## EXERCISE AIM
Among the entries below, copy only the span from the line containing "L46A/T48I is shown" through the line containing "V45F is shown with target W41.". Do so exactly, and skip the pictures.

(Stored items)

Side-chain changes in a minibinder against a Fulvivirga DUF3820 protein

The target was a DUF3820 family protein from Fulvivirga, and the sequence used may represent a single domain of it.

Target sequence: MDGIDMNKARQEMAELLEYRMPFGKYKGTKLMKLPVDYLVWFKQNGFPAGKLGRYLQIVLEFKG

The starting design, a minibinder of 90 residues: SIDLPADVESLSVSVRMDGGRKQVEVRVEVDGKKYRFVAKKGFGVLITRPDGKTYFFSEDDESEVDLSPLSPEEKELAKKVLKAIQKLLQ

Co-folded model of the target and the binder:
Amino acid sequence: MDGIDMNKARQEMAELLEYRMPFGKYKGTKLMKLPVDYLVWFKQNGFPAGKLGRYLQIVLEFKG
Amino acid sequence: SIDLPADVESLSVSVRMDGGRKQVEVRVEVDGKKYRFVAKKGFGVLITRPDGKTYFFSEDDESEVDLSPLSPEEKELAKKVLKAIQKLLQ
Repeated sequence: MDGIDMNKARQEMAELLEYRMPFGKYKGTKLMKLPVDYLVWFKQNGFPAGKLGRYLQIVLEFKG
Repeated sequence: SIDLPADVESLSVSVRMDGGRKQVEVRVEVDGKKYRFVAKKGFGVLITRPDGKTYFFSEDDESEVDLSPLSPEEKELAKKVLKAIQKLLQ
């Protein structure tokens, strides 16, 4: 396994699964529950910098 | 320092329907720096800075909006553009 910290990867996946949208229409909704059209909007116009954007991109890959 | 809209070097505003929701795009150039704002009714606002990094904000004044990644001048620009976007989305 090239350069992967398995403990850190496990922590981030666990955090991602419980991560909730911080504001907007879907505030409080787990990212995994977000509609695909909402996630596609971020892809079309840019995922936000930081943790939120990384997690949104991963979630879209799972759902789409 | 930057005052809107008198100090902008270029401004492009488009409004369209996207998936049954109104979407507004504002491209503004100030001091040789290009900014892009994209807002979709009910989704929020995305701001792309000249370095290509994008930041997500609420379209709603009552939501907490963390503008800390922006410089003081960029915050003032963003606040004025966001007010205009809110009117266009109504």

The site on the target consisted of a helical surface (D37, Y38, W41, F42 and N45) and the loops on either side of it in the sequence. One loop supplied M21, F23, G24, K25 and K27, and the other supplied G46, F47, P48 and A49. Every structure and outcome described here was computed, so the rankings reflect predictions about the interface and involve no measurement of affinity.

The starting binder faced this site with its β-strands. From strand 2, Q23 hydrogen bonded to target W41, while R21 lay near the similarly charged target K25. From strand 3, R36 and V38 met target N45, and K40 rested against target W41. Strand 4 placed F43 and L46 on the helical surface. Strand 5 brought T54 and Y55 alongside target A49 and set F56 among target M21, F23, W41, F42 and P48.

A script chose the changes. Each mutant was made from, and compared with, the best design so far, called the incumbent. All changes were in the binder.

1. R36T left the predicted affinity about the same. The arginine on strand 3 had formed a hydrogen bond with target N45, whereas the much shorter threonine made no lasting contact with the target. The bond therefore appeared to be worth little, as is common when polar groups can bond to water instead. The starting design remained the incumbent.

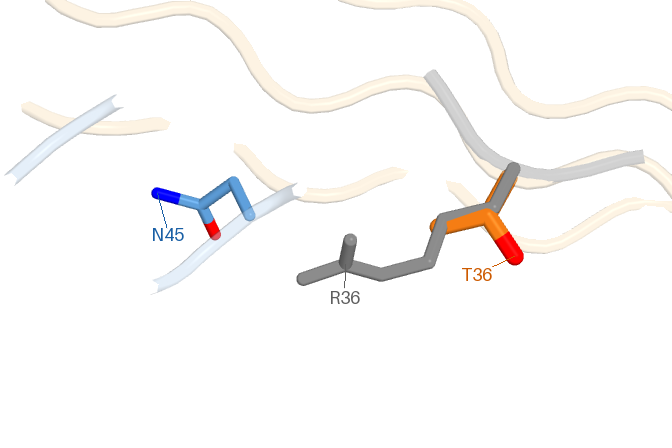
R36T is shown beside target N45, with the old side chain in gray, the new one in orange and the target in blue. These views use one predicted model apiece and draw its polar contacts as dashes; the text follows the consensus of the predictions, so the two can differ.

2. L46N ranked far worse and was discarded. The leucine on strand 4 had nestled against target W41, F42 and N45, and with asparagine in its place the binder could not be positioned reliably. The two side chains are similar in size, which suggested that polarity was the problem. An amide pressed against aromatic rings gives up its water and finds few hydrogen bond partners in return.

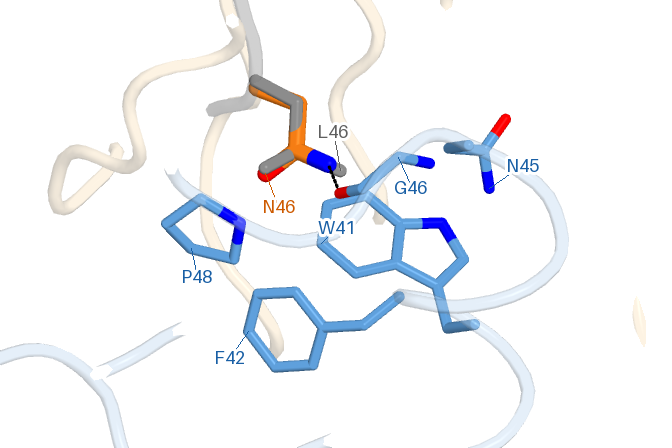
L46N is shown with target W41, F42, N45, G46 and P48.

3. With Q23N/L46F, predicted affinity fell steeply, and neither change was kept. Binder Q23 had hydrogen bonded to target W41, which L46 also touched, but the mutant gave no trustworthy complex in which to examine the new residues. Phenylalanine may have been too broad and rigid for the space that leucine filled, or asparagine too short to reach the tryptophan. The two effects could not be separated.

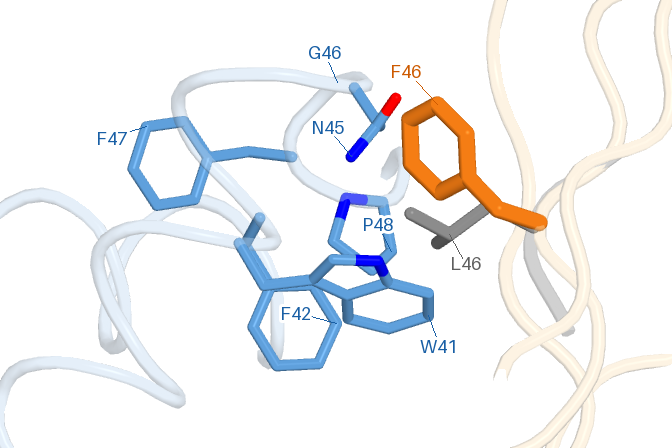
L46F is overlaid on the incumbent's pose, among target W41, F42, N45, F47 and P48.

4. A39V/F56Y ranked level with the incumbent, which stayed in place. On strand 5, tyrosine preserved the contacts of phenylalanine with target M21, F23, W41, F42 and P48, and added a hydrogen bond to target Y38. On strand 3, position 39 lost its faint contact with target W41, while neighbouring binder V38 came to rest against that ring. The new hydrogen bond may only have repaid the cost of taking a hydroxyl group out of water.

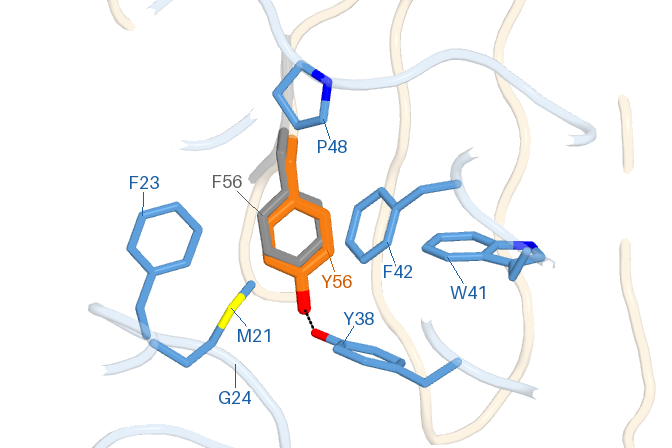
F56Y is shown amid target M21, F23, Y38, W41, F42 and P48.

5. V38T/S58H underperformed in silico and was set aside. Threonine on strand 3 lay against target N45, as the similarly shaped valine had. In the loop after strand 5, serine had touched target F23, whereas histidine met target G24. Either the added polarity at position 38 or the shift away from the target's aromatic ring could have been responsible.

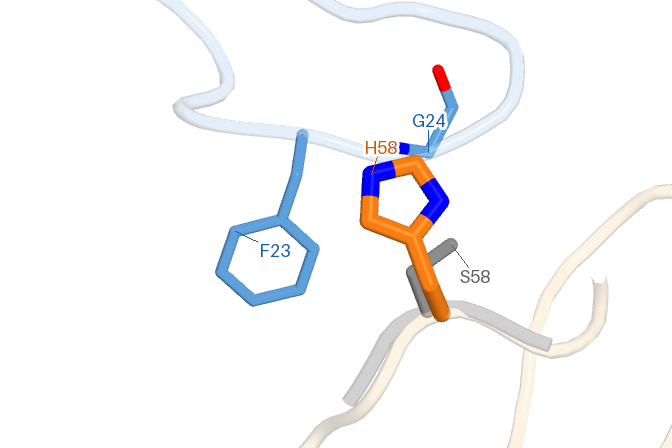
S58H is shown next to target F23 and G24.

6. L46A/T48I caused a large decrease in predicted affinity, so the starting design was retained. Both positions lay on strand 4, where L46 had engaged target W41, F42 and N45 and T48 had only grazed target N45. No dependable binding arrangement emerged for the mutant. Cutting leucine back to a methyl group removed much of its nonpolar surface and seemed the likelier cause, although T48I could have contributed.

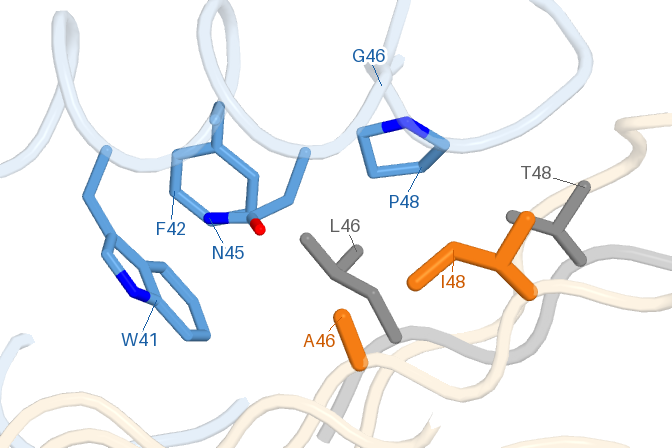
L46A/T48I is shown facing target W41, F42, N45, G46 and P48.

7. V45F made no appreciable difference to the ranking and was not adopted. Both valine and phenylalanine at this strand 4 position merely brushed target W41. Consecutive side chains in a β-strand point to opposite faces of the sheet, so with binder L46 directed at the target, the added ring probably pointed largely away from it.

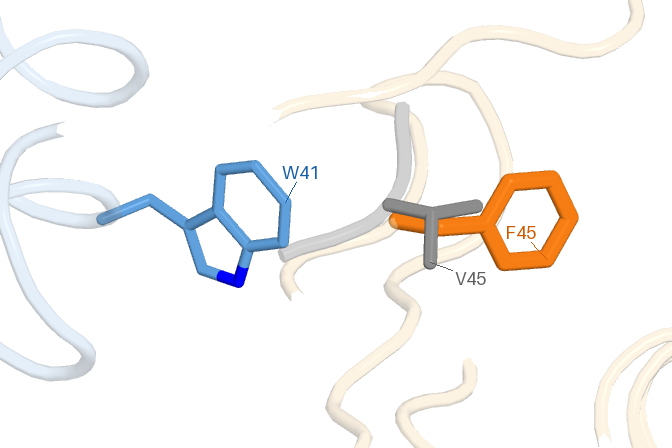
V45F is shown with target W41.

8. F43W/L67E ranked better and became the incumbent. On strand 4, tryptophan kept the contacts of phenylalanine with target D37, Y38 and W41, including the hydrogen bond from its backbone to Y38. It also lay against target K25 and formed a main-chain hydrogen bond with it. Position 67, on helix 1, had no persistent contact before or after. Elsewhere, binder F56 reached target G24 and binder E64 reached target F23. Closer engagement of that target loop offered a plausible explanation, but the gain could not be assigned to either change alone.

## ANSWER
L46A/T48I is shown facing target W41, F42, N45, G46 and P48.

7. V45F made no appreciable difference to the ranking and was not adopted. Both valine and phenylalanine at this strand 4 position merely brushed target W41. Consecutive side chains in a β-strand point to opposite faces of the sheet, so with binder L46 directed at the target, the added ring probably pointed largely away from it.

V45F is shown with target W41.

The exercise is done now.